Wherever "carboxymuconolactone" shows up in the records below, copy the whole line.

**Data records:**
● ● ● ● ●

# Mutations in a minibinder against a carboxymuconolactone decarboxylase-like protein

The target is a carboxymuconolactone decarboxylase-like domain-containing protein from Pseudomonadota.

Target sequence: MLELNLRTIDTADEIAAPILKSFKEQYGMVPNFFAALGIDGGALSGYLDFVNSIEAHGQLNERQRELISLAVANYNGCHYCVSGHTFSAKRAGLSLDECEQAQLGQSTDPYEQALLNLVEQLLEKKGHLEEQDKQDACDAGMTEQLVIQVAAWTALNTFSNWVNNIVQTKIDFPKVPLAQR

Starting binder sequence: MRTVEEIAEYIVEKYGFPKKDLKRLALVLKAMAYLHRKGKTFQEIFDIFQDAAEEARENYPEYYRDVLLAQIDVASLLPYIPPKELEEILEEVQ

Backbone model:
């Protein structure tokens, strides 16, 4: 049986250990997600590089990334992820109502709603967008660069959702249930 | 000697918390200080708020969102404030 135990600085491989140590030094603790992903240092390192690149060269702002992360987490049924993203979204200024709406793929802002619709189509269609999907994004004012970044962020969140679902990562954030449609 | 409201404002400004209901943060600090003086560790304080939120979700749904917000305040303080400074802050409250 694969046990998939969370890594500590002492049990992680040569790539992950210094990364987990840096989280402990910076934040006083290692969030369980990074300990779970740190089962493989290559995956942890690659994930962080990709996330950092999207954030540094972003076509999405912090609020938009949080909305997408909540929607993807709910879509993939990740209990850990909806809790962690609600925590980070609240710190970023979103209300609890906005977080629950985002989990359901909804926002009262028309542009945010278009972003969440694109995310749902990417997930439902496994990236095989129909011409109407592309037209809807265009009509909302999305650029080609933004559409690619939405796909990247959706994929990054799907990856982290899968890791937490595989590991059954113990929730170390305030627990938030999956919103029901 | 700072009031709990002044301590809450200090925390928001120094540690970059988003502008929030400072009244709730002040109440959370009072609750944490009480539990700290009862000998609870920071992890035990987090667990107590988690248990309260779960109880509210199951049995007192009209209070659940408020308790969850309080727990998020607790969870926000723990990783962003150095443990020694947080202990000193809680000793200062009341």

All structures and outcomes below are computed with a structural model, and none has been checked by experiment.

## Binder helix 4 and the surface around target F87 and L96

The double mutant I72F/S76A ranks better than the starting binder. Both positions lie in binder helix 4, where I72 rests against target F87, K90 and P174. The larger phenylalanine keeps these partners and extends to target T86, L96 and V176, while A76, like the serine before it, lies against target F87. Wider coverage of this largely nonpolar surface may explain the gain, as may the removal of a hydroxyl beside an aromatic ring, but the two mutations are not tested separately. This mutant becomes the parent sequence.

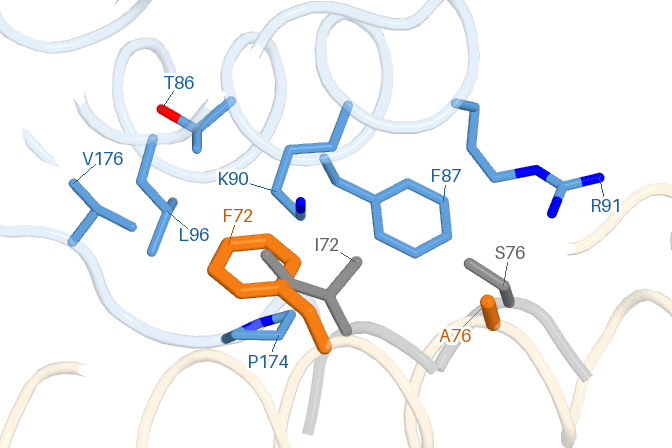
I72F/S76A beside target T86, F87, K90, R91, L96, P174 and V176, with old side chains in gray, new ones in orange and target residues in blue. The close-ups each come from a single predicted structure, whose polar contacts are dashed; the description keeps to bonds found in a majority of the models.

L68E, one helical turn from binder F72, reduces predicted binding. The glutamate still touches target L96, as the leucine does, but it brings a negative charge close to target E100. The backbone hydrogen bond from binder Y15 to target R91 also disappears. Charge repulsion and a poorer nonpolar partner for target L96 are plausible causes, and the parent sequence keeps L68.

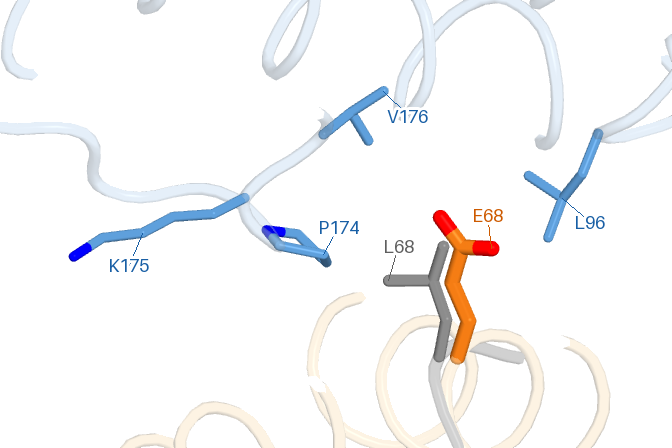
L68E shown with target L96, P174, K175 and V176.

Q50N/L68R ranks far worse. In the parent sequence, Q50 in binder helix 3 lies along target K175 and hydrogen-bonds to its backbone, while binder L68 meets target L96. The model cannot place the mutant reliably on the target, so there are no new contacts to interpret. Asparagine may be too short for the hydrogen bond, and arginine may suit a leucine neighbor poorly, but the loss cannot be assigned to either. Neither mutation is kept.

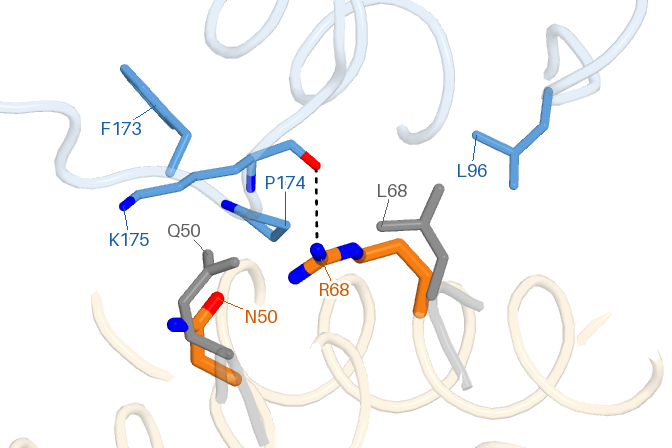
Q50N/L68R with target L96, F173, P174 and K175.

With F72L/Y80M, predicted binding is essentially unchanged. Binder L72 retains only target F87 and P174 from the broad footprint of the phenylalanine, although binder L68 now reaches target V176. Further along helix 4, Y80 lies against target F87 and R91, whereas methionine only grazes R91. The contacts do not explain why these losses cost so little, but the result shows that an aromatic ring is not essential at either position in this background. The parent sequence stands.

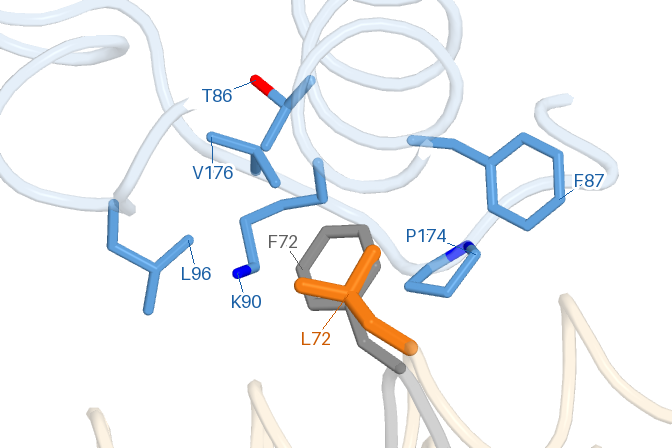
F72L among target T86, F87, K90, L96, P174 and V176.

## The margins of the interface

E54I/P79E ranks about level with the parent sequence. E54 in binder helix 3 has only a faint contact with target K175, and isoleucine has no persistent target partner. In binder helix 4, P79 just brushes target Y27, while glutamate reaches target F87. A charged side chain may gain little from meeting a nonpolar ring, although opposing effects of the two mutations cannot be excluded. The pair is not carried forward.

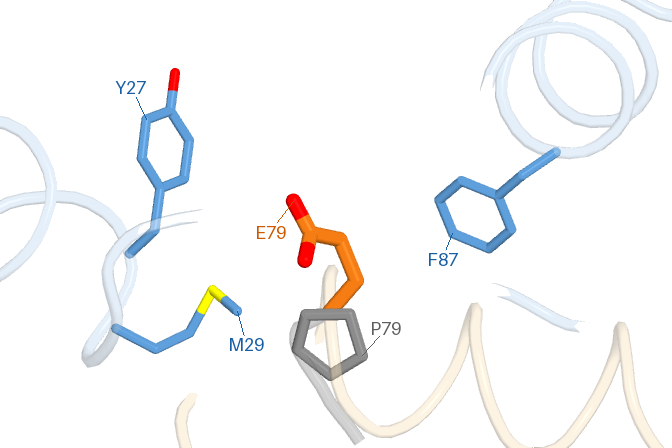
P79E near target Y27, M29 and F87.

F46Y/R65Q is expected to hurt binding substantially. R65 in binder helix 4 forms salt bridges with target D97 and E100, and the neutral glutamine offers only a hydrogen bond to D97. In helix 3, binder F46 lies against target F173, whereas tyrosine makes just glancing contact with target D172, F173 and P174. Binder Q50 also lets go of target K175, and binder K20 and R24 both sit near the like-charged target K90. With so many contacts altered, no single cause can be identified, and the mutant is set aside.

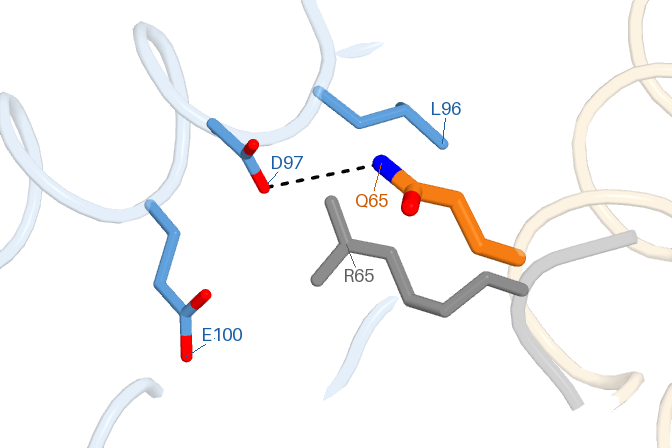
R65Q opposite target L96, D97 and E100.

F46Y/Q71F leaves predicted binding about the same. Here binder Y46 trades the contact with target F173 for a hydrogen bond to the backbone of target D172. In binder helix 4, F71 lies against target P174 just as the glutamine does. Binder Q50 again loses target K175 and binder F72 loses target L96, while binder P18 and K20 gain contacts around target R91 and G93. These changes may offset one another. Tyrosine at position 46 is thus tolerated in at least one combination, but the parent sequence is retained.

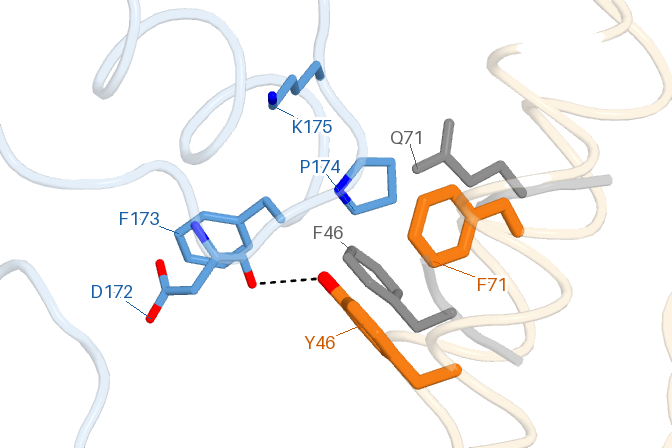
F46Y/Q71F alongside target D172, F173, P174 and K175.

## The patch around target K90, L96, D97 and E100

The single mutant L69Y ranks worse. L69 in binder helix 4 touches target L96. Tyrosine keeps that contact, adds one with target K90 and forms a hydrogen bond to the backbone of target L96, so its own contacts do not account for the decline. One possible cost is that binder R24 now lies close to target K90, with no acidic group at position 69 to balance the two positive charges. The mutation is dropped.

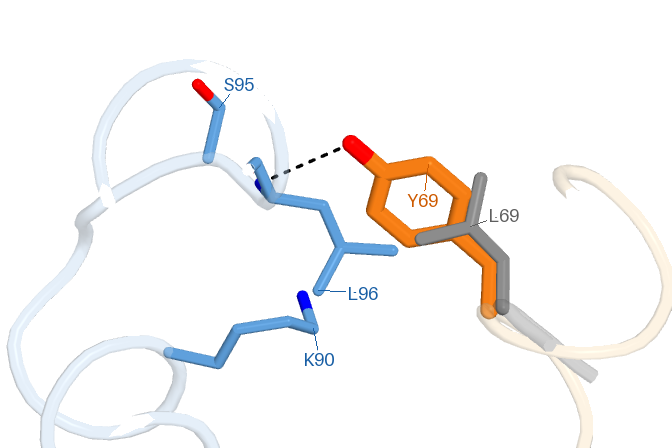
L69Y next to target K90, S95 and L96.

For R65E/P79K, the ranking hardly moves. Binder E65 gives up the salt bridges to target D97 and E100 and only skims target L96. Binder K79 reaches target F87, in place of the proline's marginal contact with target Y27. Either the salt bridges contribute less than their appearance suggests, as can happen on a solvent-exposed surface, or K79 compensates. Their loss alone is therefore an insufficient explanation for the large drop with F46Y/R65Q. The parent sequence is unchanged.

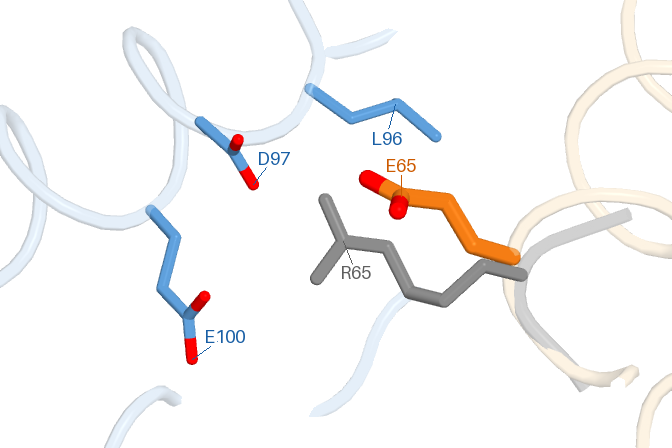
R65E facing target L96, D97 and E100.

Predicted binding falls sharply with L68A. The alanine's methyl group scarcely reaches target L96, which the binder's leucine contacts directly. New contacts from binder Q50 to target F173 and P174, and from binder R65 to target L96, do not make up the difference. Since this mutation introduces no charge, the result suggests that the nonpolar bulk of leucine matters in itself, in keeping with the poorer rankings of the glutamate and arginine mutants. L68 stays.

● ● ● ● ●

**ANSWER SPACE:**
# Mutations in a minibinder against a carboxymuconolactone decarboxylase-like protein
The target is a carboxymuconolactone decarboxylase-like domain-containing protein from Pseudomonadota.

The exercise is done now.